The Supreme Court will be addressing these issues soon. It has granted certiorari in Cleveland v. Policy Mgmt. Sys. Corp., the Fifth Circuit’s decision. The issues accepted for review are as follows:

1. Whether the application for, or receipt of, disability insurance benefits under the Social Security Act, 42 U.S.C. § 423, creates a rebuttable presumption that the applicant or recipient is judicially estopped from asserting the she is a qualified individual with a disability’ under the Americans with Disabilities Act of 1990, 42 U.S.C. § 12101 et seq.

2. If it does not create such a presumption, what weight, if any, should be given to the application for, or receipt of, disability insurance benefits when a person asserts she is a qualified individual with a disability’ under the ADA?

The Court’s decision regarding the effect of an application for social security benefits should apply to applications for private disability benefits as well.

In the meantime, we are faced with a challenge.
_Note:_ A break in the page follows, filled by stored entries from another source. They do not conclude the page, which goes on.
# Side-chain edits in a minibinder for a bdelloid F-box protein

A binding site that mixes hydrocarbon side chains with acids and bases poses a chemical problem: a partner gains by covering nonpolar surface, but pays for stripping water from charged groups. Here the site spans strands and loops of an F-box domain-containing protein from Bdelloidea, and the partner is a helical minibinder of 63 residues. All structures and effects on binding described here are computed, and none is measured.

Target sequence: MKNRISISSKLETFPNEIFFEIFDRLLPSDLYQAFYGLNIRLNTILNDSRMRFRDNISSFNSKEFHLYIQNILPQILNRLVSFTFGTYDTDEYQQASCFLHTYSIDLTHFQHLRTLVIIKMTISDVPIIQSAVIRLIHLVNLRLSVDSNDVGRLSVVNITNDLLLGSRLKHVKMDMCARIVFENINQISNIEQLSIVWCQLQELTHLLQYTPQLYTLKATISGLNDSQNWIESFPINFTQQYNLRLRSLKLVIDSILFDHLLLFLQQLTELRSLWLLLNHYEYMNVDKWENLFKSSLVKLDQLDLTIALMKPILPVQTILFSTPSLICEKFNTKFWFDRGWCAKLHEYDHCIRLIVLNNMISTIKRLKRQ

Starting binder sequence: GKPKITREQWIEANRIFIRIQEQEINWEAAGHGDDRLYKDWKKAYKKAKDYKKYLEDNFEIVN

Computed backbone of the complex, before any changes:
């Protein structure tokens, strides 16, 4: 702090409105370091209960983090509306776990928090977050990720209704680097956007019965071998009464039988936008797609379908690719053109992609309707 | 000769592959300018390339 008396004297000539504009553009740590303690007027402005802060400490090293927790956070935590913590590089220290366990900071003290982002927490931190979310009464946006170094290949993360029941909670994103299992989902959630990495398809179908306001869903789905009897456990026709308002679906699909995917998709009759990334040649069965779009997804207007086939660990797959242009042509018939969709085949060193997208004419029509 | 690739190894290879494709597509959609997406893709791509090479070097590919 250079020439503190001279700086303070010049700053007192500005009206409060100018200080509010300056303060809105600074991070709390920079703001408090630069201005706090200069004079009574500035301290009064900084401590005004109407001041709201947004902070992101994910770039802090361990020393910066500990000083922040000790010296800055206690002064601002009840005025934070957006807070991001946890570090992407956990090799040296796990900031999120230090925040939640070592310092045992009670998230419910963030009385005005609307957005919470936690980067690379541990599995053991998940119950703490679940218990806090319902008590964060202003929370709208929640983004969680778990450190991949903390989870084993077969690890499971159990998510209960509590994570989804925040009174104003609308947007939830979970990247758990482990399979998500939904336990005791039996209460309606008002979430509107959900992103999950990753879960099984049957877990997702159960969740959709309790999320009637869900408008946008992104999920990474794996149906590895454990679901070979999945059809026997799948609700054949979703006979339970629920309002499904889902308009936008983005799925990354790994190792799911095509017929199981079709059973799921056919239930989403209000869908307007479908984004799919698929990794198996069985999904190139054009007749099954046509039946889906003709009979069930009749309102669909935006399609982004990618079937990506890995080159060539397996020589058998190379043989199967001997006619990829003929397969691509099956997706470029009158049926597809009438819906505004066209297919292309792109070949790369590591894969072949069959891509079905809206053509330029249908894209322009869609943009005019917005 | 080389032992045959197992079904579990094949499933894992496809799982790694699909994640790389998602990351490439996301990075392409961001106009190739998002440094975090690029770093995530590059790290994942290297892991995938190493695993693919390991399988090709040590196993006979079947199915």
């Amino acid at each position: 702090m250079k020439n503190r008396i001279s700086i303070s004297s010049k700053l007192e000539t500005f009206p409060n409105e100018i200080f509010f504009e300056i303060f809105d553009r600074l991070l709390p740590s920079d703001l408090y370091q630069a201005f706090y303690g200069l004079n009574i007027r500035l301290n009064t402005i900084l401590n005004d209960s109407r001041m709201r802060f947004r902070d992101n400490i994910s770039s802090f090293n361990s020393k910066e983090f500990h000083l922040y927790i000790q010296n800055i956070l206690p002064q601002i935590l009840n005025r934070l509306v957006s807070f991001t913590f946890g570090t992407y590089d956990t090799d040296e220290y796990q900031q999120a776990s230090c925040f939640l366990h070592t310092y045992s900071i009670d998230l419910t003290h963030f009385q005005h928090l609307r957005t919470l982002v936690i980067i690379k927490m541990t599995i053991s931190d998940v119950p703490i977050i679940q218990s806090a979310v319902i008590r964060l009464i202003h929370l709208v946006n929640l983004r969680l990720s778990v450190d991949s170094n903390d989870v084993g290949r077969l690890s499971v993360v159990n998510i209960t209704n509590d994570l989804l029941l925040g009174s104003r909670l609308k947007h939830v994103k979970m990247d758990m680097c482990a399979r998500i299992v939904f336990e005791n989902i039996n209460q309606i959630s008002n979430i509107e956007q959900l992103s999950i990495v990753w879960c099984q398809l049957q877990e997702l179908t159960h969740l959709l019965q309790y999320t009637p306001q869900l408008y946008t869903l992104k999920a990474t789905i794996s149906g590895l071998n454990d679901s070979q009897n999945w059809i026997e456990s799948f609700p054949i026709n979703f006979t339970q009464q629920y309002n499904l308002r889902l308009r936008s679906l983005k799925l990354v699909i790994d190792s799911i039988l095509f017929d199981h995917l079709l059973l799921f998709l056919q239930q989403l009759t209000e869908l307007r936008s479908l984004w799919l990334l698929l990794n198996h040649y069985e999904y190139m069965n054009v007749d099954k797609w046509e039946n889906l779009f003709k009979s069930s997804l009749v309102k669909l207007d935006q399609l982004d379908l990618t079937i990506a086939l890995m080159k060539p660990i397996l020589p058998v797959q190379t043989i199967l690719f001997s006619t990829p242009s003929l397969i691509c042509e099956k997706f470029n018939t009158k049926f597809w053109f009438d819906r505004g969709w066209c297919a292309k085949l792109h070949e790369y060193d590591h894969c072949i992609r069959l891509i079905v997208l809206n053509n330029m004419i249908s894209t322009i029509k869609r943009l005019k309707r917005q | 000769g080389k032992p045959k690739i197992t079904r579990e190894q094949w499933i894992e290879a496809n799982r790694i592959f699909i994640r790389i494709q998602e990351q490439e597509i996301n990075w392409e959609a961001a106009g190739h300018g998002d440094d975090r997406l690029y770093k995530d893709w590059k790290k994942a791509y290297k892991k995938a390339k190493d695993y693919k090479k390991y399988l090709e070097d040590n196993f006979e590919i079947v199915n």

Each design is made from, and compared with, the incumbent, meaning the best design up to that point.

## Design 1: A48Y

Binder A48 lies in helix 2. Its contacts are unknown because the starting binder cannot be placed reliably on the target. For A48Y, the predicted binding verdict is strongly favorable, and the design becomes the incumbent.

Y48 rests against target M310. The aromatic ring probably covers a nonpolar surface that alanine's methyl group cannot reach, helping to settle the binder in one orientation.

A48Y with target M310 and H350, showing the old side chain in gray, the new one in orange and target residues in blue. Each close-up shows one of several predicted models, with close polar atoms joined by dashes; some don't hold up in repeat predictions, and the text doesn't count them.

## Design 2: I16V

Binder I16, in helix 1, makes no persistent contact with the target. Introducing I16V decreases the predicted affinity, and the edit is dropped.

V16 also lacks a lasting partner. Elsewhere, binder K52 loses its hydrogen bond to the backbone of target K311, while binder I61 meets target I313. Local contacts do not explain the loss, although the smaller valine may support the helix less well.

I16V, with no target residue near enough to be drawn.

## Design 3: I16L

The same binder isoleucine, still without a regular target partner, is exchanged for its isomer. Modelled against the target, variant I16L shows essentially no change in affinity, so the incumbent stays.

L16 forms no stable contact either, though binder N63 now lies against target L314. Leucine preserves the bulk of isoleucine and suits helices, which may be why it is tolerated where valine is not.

If our clients say they have no money and have been unable to find a job within their restrictions, we need to advise them of the risks associated with applying for disability benefits. In cases where the application clearly should be filed, we may want to assist the client in filling them out to ensure that their interests are protected. We also may want to speak with the doctors who will be filing reports in order to alert them to the danger of making broad-sweeping representations of the client’s inability to work.